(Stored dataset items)
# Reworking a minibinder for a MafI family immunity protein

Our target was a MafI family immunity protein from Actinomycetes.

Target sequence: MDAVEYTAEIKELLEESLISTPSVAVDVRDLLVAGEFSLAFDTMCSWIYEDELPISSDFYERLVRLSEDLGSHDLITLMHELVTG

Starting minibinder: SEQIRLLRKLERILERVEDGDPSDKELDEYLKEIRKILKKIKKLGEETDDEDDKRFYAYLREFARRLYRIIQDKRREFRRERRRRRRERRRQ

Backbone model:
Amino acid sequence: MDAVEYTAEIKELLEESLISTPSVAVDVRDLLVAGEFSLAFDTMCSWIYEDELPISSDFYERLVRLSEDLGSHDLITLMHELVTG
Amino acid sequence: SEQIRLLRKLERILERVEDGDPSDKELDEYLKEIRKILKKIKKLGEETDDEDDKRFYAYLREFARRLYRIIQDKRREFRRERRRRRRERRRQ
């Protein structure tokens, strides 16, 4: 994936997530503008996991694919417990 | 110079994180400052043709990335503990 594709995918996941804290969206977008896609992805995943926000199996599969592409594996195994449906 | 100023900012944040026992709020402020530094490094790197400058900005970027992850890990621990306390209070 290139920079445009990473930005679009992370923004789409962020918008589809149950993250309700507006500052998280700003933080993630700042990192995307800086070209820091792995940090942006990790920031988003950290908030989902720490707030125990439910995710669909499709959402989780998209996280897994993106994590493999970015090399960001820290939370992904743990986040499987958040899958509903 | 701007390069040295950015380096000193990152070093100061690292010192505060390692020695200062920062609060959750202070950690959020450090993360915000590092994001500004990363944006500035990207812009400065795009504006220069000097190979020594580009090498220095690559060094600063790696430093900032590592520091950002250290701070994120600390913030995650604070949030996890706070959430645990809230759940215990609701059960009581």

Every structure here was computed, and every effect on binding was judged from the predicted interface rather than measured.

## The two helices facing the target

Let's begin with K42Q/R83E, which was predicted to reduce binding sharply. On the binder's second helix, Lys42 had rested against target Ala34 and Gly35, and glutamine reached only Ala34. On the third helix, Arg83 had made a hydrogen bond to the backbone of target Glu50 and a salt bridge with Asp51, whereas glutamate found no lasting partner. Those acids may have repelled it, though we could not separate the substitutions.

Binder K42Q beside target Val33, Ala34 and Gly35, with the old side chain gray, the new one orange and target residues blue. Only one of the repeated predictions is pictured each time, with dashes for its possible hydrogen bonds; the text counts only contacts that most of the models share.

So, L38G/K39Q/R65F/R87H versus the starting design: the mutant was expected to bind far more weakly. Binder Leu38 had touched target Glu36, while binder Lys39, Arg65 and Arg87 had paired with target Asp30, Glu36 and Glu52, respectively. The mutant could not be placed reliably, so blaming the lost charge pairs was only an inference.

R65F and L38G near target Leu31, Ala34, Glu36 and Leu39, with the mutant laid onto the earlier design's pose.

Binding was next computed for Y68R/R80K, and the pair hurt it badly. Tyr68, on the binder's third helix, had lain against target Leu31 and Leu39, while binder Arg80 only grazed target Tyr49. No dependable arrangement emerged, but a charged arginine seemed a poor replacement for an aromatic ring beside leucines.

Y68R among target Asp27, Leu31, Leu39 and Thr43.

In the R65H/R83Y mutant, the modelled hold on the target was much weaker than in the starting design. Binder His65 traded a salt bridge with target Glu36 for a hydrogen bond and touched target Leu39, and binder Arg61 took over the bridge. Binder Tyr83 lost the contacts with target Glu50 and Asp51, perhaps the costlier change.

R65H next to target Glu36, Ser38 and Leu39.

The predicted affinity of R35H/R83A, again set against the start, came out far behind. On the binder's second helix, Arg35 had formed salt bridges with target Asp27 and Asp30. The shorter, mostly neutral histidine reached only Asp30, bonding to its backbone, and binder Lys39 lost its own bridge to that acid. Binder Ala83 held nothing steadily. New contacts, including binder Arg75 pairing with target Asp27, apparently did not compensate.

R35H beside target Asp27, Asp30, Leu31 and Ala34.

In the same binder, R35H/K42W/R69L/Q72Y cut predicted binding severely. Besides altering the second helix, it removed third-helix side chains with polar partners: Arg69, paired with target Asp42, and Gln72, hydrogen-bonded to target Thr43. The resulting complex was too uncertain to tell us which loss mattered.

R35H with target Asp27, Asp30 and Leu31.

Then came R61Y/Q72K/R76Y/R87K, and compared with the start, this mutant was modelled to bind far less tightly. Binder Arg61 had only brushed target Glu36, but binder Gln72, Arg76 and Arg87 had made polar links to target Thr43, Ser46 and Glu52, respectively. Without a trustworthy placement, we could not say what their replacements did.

Assigned task: Each record above should be repeated exactly as it appears.

Solution for this exercise:
# Reworking a minibinder for a MafI family immunity protein

Our target was a MafI family immunity protein from Actinomycetes.

Target sequence: MDAVEYTAEIKELLEESLISTPSVAVDVRDLLVAGEFSLAFDTMCSWIYEDELPISSDFYERLVRLSEDLGSHDLITLMHELVTG

Starting minibinder: SEQIRLLRKLERILERVEDGDPSDKELDEYLKEIRKILKKIKKLGEETDDEDDKRFYAYLREFARRLYRIIQDKRREFRRERRRRRRERRRQ

Backbone model:
Amino acid sequence: MDAVEYTAEIKELLEESLISTPSVAVDVRDLLVAGEFSLAFDTMCSWIYEDELPISSDFYERLVRLSEDLGSHDLITLMHELVTG
Amino acid sequence: SEQIRLLRKLERILERVEDGDPSDKELDEYLKEIRKILKKIKKLGEETDDEDDKRFYAYLREFARRLYRIIQDKRREFRRERRRRRRERRRQ
């Protein structure tokens, strides 16, 4: 994936997530503008996991694919417990 | 110079994180400052043709990335503990 594709995918996941804290969206977008896609992805995943926000199996599969592409594996195994449906 | 100023900012944040026992709020402020530094490094790197400058900005970027992850890990621990306390209070 290139920079445009990473930005679009992370923004789409962020918008589809149950993250309700507006500052998280700003933080993630700042990192995307800086070209820091792995940090942006990790920031988003950290908030989902720490707030125990439910995710669909499709959402989780998209996280897994993106994590493999970015090399960001820290939370992904743990986040499987958040899958509903 | 701007390069040295950015380096000193990152070093100061690292010192505060390692020695200062920062609060959750202070950690959020450090993360915000590092994001500004990363944006500035990207812009400065795009504006220069000097190979020594580009090498220095690559060094600063790696430093900032590592520091950002250290701070994120600390913030995650604070949030996890706070959430645990809230759940215990609701059960009581």

Every structure here was computed, and every effect on binding was judged from the predicted interface rather than measured.

## The two helices facing the target

Let's begin with K42Q/R83E, which was predicted to reduce binding sharply. On the binder's second helix, Lys42 had rested against target Ala34 and Gly35, and glutamine reached only Ala34. On the third helix, Arg83 had made a hydrogen bond to the backbone of target Glu50 and a salt bridge with Asp51, whereas glutamate found no lasting partner. Those acids may have repelled it, though we could not separate the substitutions.

Binder K42Q beside target Val33, Ala34 and Gly35, with the old side chain gray, the new one orange and target residues blue. Only one of the repeated predictions is pictured each time, with dashes for its possible hydrogen bonds; the text counts only contacts that most of the models share.

So, L38G/K39Q/R65F/R87H versus the starting design: the mutant was expected to bind far more weakly. Binder Leu38 had touched target Glu36, while binder Lys39, Arg65 and Arg87 had paired with target Asp30, Glu36 and Glu52, respectively. The mutant could not be placed reliably, so blaming the lost charge pairs was only an inference.

R65F and L38G near target Leu31, Ala34, Glu36 and Leu39, with the mutant laid onto the earlier design's pose.

Binding was next computed for Y68R/R80K, and the pair hurt it badly. Tyr68, on the binder's third helix, had lain against target Leu31 and Leu39, while binder Arg80 only grazed target Tyr49. No dependable arrangement emerged, but a charged arginine seemed a poor replacement for an aromatic ring beside leucines.

Y68R among target Asp27, Leu31, Leu39 and Thr43.

In the R65H/R83Y mutant, the modelled hold on the target was much weaker than in the starting design. Binder His65 traded a salt bridge with target Glu36 for a hydrogen bond and touched target Leu39, and binder Arg61 took over the bridge. Binder Tyr83 lost the contacts with target Glu50 and Asp51, perhaps the costlier change.

R65H next to target Glu36, Ser38 and Leu39.

The predicted affinity of R35H/R83A, again set against the start, came out far behind. On the binder's second helix, Arg35 had formed salt bridges with target Asp27 and Asp30. The shorter, mostly neutral histidine reached only Asp30, bonding to its backbone, and binder Lys39 lost its own bridge to that acid. Binder Ala83 held nothing steadily. New contacts, including binder Arg75 pairing with target Asp27, apparently did not compensate.

R35H beside target Asp27, Asp30, Leu31 and Ala34.

In the same binder, R35H/K42W/R69L/Q72Y cut predicted binding severely. Besides altering the second helix, it removed third-helix side chains with polar partners: Arg69, paired with target Asp42, and Gln72, hydrogen-bonded to target Thr43. The resulting complex was too uncertain to tell us which loss mattered.

R35H with target Asp27, Asp30 and Leu31.

Then came R61Y/Q72K/R76Y/R87K, and compared with the start, this mutant was modelled to bind far less tightly. Binder Arg61 had only brushed target Glu36, but binder Gln72, Arg76 and Arg87 had made polar links to target Thr43, Ser46 and Glu52, respectively. Without a trustworthy placement, we could not say what their replacements did.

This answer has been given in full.